WHAT THE EXERCISE ASKS
Since the data must remain as supplied, reproduce it word for word.

====================

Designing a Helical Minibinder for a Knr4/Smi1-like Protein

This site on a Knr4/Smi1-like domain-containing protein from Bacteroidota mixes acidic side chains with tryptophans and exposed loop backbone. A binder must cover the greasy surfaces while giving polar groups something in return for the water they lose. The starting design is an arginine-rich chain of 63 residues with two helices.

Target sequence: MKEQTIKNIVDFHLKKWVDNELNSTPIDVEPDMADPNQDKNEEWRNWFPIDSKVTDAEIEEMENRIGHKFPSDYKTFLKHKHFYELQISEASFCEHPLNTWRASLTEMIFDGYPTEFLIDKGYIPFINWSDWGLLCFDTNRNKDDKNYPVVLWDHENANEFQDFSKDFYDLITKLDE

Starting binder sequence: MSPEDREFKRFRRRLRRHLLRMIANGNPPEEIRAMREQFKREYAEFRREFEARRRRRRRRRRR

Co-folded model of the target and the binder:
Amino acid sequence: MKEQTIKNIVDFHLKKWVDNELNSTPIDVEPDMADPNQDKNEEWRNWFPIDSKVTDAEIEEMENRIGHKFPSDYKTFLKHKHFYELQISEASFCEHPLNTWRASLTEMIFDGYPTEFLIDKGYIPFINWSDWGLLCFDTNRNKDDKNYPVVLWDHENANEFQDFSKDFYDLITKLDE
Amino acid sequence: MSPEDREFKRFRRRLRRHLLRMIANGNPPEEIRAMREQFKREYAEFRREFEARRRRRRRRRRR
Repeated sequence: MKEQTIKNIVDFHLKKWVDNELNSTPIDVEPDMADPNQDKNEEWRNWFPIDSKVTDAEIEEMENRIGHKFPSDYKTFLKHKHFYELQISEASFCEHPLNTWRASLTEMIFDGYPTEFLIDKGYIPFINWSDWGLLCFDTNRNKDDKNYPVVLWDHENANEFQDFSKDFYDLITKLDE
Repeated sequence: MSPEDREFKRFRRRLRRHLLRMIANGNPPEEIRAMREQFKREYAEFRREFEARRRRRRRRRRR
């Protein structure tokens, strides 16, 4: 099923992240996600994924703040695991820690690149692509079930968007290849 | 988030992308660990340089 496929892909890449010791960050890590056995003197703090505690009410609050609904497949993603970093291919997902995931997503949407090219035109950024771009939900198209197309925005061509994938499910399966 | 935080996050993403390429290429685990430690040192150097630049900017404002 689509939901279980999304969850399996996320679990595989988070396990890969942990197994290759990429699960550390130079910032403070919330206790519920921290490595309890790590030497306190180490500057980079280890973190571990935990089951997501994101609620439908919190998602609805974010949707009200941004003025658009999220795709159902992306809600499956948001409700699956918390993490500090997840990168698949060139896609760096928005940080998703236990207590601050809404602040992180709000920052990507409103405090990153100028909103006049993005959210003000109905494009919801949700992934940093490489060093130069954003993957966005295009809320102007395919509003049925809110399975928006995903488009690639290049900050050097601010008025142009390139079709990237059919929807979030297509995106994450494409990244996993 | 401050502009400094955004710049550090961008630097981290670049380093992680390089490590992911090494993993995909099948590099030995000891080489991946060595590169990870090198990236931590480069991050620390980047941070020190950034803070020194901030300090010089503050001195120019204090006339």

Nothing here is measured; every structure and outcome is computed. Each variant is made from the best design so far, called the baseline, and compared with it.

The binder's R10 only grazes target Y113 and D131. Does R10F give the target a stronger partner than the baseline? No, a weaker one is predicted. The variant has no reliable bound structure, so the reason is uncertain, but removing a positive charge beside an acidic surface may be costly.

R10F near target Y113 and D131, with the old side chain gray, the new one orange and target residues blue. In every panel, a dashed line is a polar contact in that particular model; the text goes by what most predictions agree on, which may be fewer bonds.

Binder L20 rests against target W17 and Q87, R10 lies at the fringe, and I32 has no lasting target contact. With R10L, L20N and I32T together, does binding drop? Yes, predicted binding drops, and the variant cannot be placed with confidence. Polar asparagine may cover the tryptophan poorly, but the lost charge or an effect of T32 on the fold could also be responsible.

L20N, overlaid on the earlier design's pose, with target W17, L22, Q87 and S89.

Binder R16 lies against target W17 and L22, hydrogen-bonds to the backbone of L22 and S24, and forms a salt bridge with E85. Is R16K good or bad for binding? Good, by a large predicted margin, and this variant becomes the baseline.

====================

EXERCISE RESPONSE
Designing a Helical Minibinder for a Knr4/Smi1-like Protein

This site on a Knr4/Smi1-like domain-containing protein from Bacteroidota mixes acidic side chains with tryptophans and exposed loop backbone. A binder must cover the greasy surfaces while giving polar groups something in return for the water they lose. The starting design is an arginine-rich chain of 63 residues with two helices.

Target sequence: MKEQTIKNIVDFHLKKWVDNELNSTPIDVEPDMADPNQDKNEEWRNWFPIDSKVTDAEIEEMENRIGHKFPSDYKTFLKHKHFYELQISEASFCEHPLNTWRASLTEMIFDGYPTEFLIDKGYIPFINWSDWGLLCFDTNRNKDDKNYPVVLWDHENANEFQDFSKDFYDLITKLDE

Starting binder sequence: MSPEDREFKRFRRRLRRHLLRMIANGNPPEEIRAMREQFKREYAEFRREFEARRRRRRRRRRR

Co-folded model of the target and the binder:
Amino acid sequence: MKEQTIKNIVDFHLKKWVDNELNSTPIDVEPDMADPNQDKNEEWRNWFPIDSKVTDAEIEEMENRIGHKFPSDYKTFLKHKHFYELQISEASFCEHPLNTWRASLTEMIFDGYPTEFLIDKGYIPFINWSDWGLLCFDTNRNKDDKNYPVVLWDHENANEFQDFSKDFYDLITKLDE
Amino acid sequence: MSPEDREFKRFRRRLRRHLLRMIANGNPPEEIRAMREQFKREYAEFRREFEARRRRRRRRRRR
Repeated sequence: MKEQTIKNIVDFHLKKWVDNELNSTPIDVEPDMADPNQDKNEEWRNWFPIDSKVTDAEIEEMENRIGHKFPSDYKTFLKHKHFYELQISEASFCEHPLNTWRASLTEMIFDGYPTEFLIDKGYIPFINWSDWGLLCFDTNRNKDDKNYPVVLWDHENANEFQDFSKDFYDLITKLDE
Repeated sequence: MSPEDREFKRFRRRLRRHLLRMIANGNPPEEIRAMREQFKREYAEFRREFEARRRRRRRRRRR
């Protein structure tokens, strides 16, 4: 099923992240996600994924703040695991820690690149692509079930968007290849 | 988030992308660990340089 496929892909890449010791960050890590056995003197703090505690009410609050609904497949993603970093291919997902995931997503949407090219035109950024771009939900198209197309925005061509994938499910399966 | 935080996050993403390429290429685990430690040192150097630049900017404002 689509939901279980999304969850399996996320679990595989988070396990890969942990197994290759990429699960550390130079910032403070919330206790519920921290490595309890790590030497306190180490500057980079280890973190571990935990089951997501994101609620439908919190998602609805974010949707009200941004003025658009999220795709159902992306809600499956948001409700699956918390993490500090997840990168698949060139896609760096928005940080998703236990207590601050809404602040992180709000920052990507409103405090990153100028909103006049993005959210003000109905494009919801949700992934940093490489060093130069954003993957966005295009809320102007395919509003049925809110399975928006995903488009690639290049900050050097601010008025142009390139079709990237059919929807979030297509995106994450494409990244996993 | 401050502009400094955004710049550090961008630097981290670049380093992680390089490590992911090494993993995909099948590099030995000891080489991946060595590169990870090198990236931590480069991050620390980047941070020190950034803070020194901030300090010089503050001195120019204090006339």

Nothing here is measured; every structure and outcome is computed. Each variant is made from the best design so far, called the baseline, and compared with it.

The binder's R10 only grazes target Y113 and D131. Does R10F give the target a stronger partner than the baseline? No, a weaker one is predicted. The variant has no reliable bound structure, so the reason is uncertain, but removing a positive charge beside an acidic surface may be costly.

R10F near target Y113 and D131, with the old side chain gray, the new one orange and target residues blue. In every panel, a dashed line is a polar contact in that particular model; the text goes by what most predictions agree on, which may be fewer bonds.

Binder L20 rests against target W17 and Q87, R10 lies at the fringe, and I32 has no lasting target contact. With R10L, L20N and I32T together, does binding drop? Yes, predicted binding drops, and the variant cannot be placed with confidence. Polar asparagine may cover the tryptophan poorly, but the lost charge or an effect of T32 on the fold could also be responsible.

L20N, overlaid on the earlier design's pose, with target W17, L22, Q87 and S89.

Binder R16 lies against target W17 and L22, hydrogen-bonds to the backbone of L22 and S24, and forms a salt bridge with E85. Is R16K good or bad for binding? Good, by a large predicted margin, and this variant becomes the baseline.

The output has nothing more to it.